The review argues that mRNA vaccines address core challenges in cancer vaccination by enabling rapid, scalable, and precise antigen delivery without genomic integration risks. Advances in structural optimization, purification, and delivery substantially improve translation efficiency, immunogenicity, and safety profiles. Personalized neoantigen vaccines leverage tumor genomics to overcome central tolerance and improve T cell specificity, while combinations with checkpoint inhibitors and cytokine/adjuvant-encoding mRNAs can amplify antitumor responses and remodel immunosuppressive tumor microenvironments. Remaining hurdles include mitigating detrimental innate immune activation that restricts antigen expression, ensuring efficacy and safety across diverse patient populations, and overcoming real-world implementation barriers (stability, distribution, and public acceptance). Collectively, the field is moving toward clinically practical, potent, and tailored mRNA cancer vaccines.

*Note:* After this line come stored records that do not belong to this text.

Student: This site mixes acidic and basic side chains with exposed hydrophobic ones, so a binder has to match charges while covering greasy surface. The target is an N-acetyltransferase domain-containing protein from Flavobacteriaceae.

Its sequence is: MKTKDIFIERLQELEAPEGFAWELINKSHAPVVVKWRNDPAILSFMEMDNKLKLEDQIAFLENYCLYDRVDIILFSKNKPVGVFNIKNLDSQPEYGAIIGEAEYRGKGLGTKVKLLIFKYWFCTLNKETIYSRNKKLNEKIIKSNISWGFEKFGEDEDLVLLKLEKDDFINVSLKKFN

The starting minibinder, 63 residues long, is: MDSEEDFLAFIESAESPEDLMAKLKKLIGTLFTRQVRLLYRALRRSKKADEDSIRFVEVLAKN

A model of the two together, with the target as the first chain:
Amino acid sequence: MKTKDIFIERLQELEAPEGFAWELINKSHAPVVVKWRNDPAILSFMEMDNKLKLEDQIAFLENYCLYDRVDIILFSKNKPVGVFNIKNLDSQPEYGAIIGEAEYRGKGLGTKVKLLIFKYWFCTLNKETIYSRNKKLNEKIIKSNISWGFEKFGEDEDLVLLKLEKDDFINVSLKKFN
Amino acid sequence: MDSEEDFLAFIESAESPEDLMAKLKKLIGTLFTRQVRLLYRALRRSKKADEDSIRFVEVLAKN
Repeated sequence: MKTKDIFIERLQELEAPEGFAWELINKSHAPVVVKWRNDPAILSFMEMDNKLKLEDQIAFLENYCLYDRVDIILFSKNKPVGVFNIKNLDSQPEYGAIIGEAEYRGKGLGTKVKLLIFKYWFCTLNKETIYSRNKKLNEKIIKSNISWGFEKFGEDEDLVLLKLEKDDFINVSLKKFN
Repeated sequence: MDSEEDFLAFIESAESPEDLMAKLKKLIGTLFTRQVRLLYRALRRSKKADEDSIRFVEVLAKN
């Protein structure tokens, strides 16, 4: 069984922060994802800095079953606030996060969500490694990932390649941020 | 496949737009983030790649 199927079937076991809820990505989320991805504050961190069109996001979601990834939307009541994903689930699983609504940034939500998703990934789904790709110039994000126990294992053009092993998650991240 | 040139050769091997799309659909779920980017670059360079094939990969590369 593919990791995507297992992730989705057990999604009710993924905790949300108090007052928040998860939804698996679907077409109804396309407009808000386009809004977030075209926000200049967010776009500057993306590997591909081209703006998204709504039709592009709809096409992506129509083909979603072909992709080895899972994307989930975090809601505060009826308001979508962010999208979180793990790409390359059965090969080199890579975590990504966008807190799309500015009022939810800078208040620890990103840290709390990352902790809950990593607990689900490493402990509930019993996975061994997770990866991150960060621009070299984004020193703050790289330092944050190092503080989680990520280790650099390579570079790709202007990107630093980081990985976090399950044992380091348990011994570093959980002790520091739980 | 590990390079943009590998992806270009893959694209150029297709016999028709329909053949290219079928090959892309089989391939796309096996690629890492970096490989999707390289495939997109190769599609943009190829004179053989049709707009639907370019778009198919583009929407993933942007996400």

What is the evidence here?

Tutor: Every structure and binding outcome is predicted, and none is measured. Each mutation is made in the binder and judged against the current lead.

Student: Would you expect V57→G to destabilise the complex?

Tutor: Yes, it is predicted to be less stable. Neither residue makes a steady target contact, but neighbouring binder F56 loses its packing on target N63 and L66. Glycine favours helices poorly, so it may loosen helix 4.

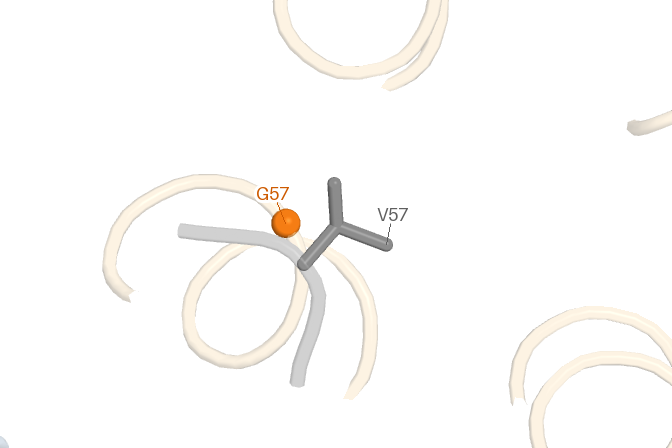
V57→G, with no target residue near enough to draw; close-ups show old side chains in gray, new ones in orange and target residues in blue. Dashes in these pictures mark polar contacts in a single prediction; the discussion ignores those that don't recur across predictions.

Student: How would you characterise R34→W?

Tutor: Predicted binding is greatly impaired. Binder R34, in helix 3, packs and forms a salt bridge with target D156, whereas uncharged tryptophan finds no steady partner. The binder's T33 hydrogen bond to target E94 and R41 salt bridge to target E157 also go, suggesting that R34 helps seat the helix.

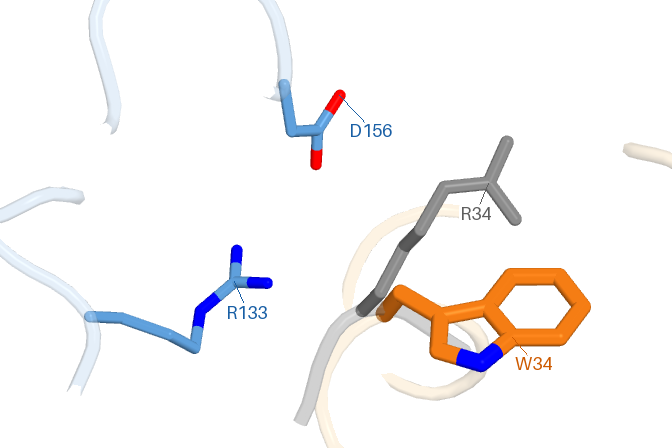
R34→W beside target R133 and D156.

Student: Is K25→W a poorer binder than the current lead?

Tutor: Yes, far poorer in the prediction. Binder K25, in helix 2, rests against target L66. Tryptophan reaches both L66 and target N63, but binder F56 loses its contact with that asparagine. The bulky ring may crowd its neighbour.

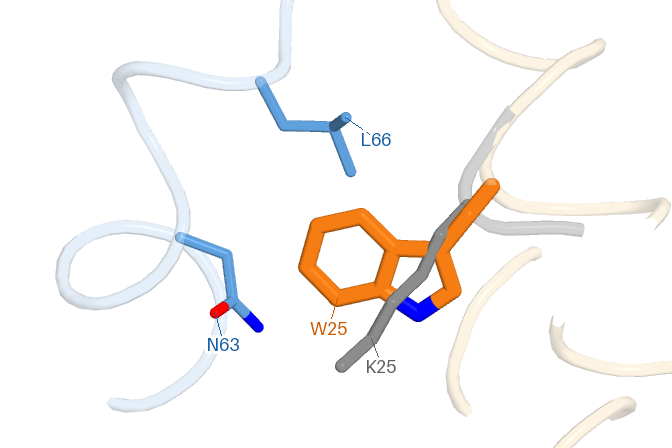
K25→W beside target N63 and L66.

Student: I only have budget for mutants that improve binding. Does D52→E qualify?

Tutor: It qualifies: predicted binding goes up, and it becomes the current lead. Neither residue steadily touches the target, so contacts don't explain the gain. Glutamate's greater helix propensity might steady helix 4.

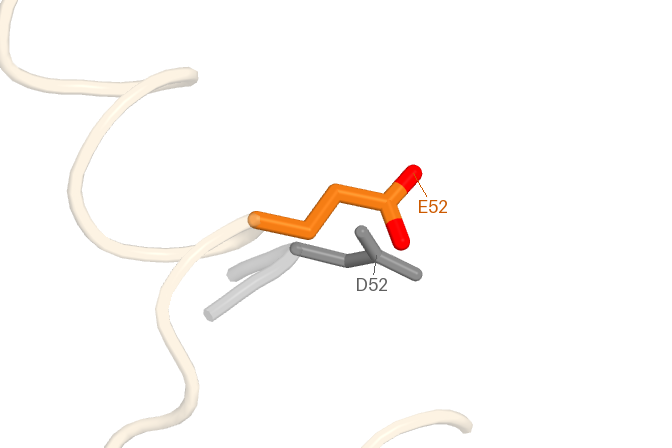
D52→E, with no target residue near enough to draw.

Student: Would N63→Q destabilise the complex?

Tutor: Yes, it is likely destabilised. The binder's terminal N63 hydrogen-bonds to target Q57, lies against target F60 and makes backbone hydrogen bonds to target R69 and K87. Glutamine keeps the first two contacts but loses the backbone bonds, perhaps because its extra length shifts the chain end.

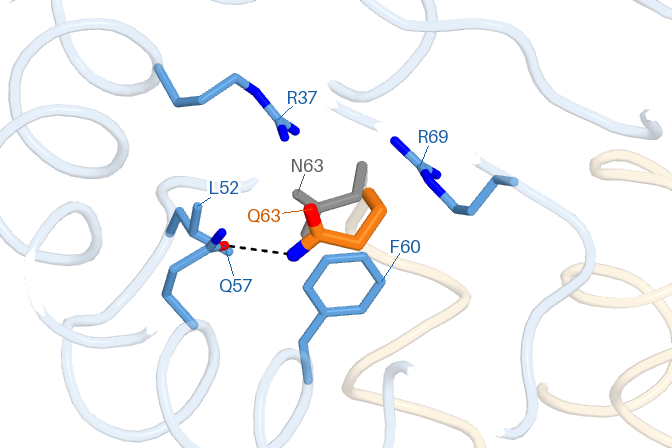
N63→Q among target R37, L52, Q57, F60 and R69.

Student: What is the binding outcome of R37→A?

mRNA-based cancer vaccines, accelerated by successes against COVID-19, are emerging as potent therapeutic tools distinct from the few approved prophylactic cancer vaccines (HBV, HPV). Their ability to encode multiple antigens and immunomodulators, together with maturing manufacturing and formulation platforms, supports rapid, scalable deployment and personalization via neoantigens. The overarching goal is to maximize efficacy while minimizing adverse effects. Continued improvements in mRNA design, purification, delivery, stability, and mechanistic understanding, along with rigorous clinical evaluation and combination strategies, are essential to realize the full potential of mRNA cancer vaccines.

- Innate immune sensing can suppress antigen expression: dsRNA byproducts activate PKR (eIF2α phosphorylation), OAS/RNase L-mediated degradation, and receptors such as MDA-5 and TLR3, reducing translation and vaccine efficacy if mRNA is not properly designed/purified. - Population-specific considerations: elderly may need tailored formulations/boosting; children often exhibit higher reactogenicity and may require lower doses; data in pregnancy are limited; immunosuppressed patients show attenuated responses. - Scope limitations: few efforts against bacterial/parasite-associated cancers due to antigen identification challenges, immune evasion, and availability of effective drugs; cost–benefit may be unfavorable. - Effectiveness dependencies: packaging, storage, preparation, and administration quality; cold-chain vulnerabilities; supply chain risks; vaccine hesitancy and potential political pressures affecting development timelines. - Long-term safety/efficacy data and head-to-head comparisons of platforms are limited; extensive preclinical and post-approval surveillance are required.